High tech - for advanced ships a planet is a much smaller piece of terrain, a hill rather than a mountain. They can more easily afford to change orbits, to drop below minimum orbit al velocity or go over the maximum, and can perform delta-V heavy manoeuvres such as change the orbital inclination. The ultimate of course is a ship that has drives powerful enough to reverse its orbit completely, surprising its opponent when it emerges around the opposite side of the planet to what was expected. With higher acceleration and delta-V the seeding of orbits becomes less effective, much easier to dodge than with a low powered spacecraft.
Low tech - with low levels of acceleration, even if the spacecraft has a high delta-V, changing orbits can take days if not weeks. The position of the enemy will be highly predictable, and so kinetic weapons become very important.

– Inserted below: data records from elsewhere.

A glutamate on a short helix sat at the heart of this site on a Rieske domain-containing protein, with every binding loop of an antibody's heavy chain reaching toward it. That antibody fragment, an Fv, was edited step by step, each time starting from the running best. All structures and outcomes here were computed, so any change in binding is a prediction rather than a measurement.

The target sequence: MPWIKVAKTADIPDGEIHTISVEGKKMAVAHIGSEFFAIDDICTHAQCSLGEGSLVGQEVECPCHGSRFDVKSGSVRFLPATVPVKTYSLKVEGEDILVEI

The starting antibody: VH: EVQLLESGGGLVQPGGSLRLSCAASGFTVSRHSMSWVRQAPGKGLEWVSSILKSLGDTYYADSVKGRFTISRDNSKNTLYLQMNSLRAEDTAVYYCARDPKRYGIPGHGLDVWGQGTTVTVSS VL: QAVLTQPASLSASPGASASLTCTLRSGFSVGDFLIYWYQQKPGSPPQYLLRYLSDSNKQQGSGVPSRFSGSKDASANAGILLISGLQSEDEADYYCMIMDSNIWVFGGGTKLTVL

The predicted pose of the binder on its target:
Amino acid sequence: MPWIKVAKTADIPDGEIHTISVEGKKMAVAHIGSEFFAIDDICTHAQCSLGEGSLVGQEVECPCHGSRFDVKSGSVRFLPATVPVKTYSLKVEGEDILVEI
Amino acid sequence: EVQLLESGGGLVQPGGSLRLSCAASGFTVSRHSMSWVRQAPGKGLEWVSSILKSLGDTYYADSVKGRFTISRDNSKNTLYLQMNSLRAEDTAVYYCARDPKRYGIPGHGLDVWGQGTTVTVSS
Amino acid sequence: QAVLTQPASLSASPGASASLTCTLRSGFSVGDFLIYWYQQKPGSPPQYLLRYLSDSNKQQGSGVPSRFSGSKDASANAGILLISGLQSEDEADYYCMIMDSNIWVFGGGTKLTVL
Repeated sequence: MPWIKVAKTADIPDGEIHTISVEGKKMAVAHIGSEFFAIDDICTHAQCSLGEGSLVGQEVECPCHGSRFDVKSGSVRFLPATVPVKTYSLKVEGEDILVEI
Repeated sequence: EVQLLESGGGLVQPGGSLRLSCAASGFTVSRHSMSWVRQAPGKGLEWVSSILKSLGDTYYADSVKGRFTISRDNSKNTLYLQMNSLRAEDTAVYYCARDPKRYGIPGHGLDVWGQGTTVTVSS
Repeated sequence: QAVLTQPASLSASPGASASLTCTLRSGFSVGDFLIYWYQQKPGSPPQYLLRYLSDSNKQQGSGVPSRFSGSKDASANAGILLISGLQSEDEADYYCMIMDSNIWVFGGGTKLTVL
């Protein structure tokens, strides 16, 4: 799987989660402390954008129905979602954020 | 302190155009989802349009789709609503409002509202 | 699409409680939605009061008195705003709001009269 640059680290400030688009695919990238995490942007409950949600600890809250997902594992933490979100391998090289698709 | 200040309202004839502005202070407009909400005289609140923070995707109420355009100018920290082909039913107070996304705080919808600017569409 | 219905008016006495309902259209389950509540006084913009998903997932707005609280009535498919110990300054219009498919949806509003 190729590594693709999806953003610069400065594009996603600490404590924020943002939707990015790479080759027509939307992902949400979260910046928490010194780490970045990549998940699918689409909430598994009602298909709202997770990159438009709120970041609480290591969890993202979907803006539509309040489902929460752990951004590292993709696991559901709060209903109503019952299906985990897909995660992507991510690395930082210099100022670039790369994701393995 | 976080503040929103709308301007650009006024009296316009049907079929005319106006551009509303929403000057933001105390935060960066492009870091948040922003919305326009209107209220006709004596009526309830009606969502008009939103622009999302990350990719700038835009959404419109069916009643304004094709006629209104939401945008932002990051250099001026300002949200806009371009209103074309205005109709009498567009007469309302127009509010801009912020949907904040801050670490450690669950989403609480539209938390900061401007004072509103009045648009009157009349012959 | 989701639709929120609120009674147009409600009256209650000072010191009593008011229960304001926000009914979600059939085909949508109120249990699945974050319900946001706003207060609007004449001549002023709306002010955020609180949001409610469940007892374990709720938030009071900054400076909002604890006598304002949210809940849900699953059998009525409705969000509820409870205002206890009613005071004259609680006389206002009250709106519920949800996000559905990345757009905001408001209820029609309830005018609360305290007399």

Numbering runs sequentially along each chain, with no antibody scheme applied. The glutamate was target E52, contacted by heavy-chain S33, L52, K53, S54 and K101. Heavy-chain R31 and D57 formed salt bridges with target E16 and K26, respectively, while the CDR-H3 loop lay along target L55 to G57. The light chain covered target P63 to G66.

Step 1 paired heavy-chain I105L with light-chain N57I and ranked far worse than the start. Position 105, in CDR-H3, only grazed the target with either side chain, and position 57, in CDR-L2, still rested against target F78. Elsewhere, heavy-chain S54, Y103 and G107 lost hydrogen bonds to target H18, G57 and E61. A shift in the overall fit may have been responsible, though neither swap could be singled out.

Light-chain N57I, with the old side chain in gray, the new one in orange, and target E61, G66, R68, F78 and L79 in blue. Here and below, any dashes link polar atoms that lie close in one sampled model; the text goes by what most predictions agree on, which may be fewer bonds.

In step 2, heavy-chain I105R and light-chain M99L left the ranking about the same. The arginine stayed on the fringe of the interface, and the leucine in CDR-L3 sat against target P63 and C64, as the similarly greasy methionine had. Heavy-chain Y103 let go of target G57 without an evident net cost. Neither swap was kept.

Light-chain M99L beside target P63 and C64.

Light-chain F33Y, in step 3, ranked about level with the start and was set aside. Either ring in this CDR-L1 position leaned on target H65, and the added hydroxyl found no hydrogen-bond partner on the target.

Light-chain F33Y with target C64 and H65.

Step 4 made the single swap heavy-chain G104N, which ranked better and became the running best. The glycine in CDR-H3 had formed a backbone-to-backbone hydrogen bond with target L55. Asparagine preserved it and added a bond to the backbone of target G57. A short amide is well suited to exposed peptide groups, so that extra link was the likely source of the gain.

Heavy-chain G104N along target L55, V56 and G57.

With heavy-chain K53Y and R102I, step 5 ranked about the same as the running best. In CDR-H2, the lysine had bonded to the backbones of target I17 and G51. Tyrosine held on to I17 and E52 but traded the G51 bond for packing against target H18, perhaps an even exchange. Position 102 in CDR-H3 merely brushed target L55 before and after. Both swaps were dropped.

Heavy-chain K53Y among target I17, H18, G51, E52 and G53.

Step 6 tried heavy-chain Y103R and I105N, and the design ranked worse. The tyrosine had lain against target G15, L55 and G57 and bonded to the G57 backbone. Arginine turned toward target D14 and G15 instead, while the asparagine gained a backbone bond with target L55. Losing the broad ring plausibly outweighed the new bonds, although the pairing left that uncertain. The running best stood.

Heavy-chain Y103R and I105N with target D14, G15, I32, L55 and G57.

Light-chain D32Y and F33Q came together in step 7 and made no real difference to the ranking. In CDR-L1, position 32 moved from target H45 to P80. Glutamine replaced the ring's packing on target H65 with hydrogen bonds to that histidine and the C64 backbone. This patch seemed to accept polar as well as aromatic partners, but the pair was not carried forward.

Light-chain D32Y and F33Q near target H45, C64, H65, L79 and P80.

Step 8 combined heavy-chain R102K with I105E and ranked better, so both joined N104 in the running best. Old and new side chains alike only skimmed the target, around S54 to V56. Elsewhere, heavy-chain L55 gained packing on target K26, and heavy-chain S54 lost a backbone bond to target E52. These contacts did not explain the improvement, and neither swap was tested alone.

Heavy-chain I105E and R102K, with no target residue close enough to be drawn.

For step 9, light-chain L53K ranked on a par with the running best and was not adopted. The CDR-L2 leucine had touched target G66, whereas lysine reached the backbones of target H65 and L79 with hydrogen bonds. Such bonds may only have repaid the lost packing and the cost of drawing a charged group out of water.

The advantage converted by different orbits will be much more apparent, as it is harder for anyone to turn the tables on their opponent. Most tactics would be a combination of manoeuvring into a good position, and using kinetics to force the enemy into a bad one. Low tech ships would also gain a large advantage by being able to dip into the atmosphere, as this provides essentially free deceleration, saving reaction mass.

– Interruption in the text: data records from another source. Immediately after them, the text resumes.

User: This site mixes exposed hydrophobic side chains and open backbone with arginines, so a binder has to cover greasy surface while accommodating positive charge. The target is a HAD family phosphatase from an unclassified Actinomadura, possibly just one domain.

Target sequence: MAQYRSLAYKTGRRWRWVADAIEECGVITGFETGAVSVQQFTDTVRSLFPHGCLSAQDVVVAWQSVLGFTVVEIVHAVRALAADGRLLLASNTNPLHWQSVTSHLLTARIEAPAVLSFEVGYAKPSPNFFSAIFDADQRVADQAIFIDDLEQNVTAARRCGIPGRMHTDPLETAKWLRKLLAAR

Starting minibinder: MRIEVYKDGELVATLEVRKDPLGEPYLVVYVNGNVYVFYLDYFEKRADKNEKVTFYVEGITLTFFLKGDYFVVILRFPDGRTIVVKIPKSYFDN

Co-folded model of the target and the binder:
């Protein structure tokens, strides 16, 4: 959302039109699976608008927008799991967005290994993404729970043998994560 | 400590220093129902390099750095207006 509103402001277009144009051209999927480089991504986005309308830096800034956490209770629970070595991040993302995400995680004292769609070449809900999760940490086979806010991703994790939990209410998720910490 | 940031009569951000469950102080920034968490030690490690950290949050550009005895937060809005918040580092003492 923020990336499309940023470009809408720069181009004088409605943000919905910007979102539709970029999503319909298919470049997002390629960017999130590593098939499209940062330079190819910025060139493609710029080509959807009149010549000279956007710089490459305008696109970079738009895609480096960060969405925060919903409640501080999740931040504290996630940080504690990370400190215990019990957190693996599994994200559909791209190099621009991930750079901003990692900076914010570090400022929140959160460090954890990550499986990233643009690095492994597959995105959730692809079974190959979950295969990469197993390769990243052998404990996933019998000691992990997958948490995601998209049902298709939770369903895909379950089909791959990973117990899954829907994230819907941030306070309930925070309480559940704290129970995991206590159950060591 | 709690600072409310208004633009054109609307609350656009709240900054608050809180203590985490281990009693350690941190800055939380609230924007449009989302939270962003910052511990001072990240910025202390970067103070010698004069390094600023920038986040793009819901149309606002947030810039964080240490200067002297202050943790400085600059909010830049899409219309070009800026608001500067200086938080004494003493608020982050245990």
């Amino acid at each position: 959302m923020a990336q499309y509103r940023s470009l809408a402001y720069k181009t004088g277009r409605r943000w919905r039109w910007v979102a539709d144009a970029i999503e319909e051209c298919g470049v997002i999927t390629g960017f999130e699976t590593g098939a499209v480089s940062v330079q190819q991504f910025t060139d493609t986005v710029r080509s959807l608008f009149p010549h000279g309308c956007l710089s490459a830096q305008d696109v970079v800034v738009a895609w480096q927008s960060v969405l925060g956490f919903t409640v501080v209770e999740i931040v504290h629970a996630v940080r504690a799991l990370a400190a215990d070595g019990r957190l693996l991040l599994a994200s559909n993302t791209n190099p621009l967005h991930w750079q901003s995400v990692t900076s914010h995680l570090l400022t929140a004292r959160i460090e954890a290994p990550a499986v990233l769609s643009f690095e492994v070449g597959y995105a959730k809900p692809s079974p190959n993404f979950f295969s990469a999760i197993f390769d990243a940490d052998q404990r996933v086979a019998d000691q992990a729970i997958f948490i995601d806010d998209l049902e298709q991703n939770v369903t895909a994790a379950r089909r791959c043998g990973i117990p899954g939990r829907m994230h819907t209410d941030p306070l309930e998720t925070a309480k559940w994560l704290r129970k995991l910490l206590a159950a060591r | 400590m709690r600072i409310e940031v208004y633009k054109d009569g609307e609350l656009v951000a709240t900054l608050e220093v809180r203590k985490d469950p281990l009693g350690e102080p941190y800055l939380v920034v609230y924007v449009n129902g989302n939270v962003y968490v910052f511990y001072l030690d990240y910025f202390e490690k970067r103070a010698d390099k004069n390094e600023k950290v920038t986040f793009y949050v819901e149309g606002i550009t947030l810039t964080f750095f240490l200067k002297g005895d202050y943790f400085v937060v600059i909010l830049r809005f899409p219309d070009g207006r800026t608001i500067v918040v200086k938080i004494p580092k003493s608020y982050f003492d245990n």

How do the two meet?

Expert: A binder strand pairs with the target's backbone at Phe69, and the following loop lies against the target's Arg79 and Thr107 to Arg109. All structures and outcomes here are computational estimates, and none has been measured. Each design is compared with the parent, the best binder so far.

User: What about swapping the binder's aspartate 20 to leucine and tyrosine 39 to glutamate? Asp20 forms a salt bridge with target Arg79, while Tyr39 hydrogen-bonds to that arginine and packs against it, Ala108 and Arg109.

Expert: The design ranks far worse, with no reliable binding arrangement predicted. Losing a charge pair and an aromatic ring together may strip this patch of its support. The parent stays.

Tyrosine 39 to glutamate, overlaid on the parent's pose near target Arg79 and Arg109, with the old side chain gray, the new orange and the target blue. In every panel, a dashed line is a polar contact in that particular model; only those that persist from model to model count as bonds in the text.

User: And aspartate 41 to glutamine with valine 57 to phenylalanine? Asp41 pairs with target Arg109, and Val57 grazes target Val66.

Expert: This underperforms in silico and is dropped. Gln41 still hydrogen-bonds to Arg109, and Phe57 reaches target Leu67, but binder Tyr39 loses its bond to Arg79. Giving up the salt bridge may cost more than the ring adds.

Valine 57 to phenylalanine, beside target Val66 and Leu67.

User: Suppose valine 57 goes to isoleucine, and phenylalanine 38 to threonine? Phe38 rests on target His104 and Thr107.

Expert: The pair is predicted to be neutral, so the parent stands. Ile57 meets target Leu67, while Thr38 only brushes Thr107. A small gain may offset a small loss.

Adding more heavenly bodies to the mix vastly increases the tactical possibilities. While 'planets' per se do not do much, moons do. A gas giant with seven or eight moons is a extremely complicated system, and has travel times of only hours or days as opposed to years between planets, and that is with Hohmann orbits. High acceleration, low delta-V spacecraft could follow complicated routes, sling-shoting themselves around the moons to gain an unexpected position. For much of the time they could be out of sight of the enemy, making it a scenario reminiscent of The Hunt for Red October. The fact that moons often have lower gravity than planets also means that the manoeuvres in proximity to them can be more extreme given the same tech level. It even brings up the possibility of landing on a moon, camouflaging the spacecraft, waiting for the enemy to pass by, and then launching and taking them by surprise. The changes imposed by tech levels are the same as those for a single planet, so I won't both to go into detail. This kind of setting will be the most complicated for a SF aficionado to get right, and I would suggest finding a solar system simulator to model the setting before attempting to figure out a complicated battle. It does lend itself to far more interesting scenarios, however, and will be far more rewarding.